Speaking at the Diamond Jubilee Celebrations of the Madras Law College, on March 14 at Madras, Mr. C. Rajagopalachari pointed out that a nation would be decadent if obedience to law depended on brute force and the power of the State to enforce it. He emphasised the need for present day students studying standard text-books on law. Students should be examined in such a way as to find out if their study of the principles of law was adequate, instead of their getting a pass by answering questions merely from memory.

"What is the difference between law as a science and law as a profession?" Mr. Rajagopalachari asked, and said: "Science relates to truth, whereas profession it related to work, an avocation that you take up in life and possibly what you earn from it. If in dealing with law we are dealing with truth, what exactly are we to find? We find out that laws of human behaviour and the requisite regulations that should be made in order to make the behaviour conform to stability of society. That nation is decadent, you may take it for granted, wherein obedience to law must depend on brute force and the power of State to enforce it. It is only when men know how to behave by the inner urge of their own mind and how to regulate and restrain themselves automatically by their own conscience and drive till they could cease to depend upon the State to exercise its force and its coercion, that nation will be stable, happy and prosperous."

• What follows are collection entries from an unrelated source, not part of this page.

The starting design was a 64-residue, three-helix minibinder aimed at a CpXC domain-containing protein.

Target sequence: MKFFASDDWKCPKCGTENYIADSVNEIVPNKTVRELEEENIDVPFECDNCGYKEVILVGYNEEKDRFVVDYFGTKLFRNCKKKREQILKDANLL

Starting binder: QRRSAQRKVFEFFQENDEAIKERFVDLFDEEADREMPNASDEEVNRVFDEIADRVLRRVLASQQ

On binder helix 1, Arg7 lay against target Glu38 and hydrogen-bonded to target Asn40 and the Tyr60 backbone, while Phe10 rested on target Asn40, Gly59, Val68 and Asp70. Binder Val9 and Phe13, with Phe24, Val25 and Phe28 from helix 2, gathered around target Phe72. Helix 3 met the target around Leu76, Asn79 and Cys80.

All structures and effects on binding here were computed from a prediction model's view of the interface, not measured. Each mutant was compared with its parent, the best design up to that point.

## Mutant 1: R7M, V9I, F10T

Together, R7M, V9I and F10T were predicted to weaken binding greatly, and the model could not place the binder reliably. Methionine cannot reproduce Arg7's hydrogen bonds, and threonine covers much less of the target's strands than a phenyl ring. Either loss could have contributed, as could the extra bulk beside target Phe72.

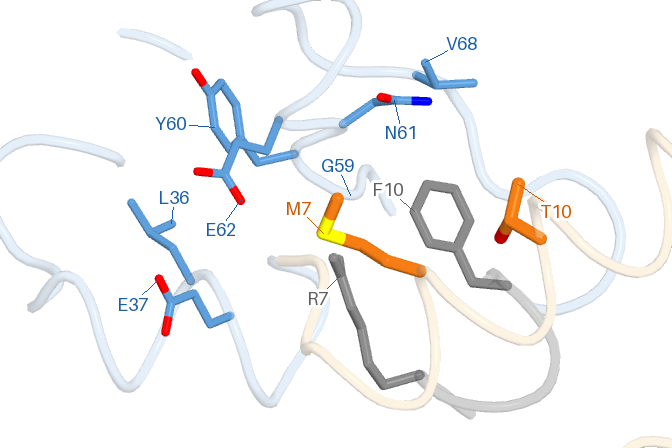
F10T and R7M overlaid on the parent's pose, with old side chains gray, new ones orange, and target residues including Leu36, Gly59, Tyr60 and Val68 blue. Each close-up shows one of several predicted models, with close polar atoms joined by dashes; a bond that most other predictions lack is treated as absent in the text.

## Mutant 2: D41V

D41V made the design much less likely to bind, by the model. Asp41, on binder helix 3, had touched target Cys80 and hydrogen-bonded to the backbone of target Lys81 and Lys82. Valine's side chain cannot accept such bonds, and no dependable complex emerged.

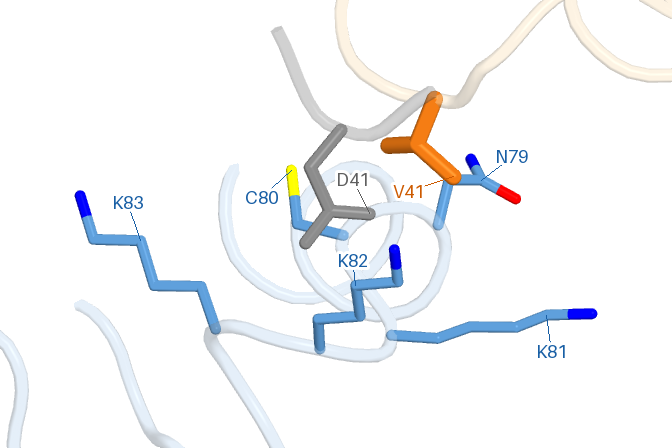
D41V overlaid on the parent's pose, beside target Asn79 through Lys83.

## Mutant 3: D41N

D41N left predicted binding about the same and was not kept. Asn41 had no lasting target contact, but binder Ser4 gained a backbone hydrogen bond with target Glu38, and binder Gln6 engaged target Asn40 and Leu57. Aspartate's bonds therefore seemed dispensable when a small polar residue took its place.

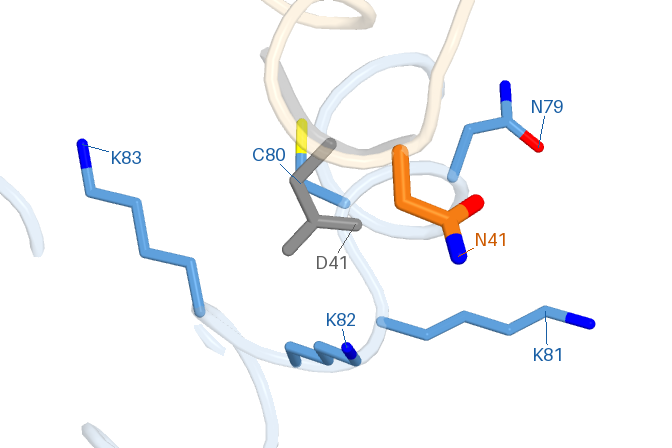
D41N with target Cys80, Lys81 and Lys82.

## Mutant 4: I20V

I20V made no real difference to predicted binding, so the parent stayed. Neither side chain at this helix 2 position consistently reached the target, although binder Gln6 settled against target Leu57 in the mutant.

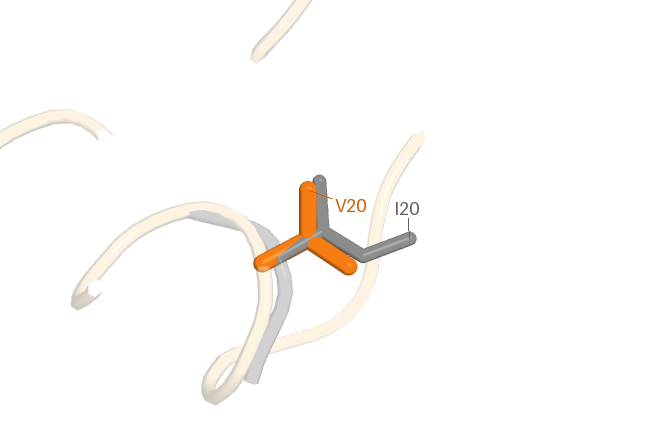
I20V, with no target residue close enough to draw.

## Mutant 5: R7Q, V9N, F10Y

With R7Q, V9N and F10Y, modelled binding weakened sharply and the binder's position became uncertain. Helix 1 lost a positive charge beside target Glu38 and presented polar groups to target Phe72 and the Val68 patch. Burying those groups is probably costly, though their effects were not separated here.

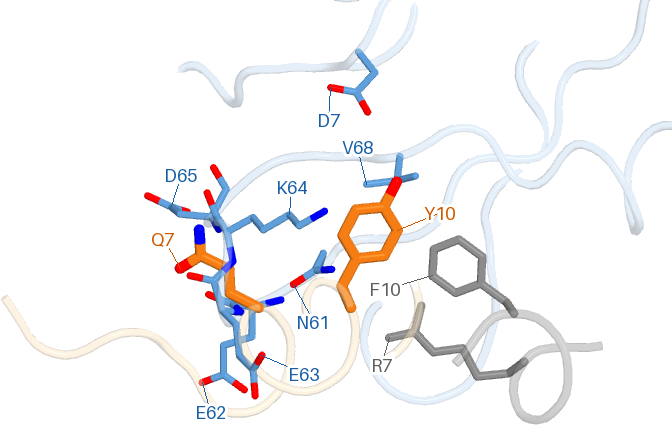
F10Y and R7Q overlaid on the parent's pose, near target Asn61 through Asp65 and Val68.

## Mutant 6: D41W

Mr. P.V. Rajamannar, Chief Justice of the Madras High Court, presided over the function. In his concluding remarks, Mr. Rajamannar said Dean Swift had described the Bar as "a society of men bred up from their youth in the arts of proving, by words multiplied for the purpose, that white is black and black is white according as they are paid." That was a very wrong and misleading conception of lawyers. Lawyers were a very useful section of the community, though they generally came in only when one was in trouble and though they insisted upon being paid fees for their services. But they could say the same thing of members of other professions like doctors.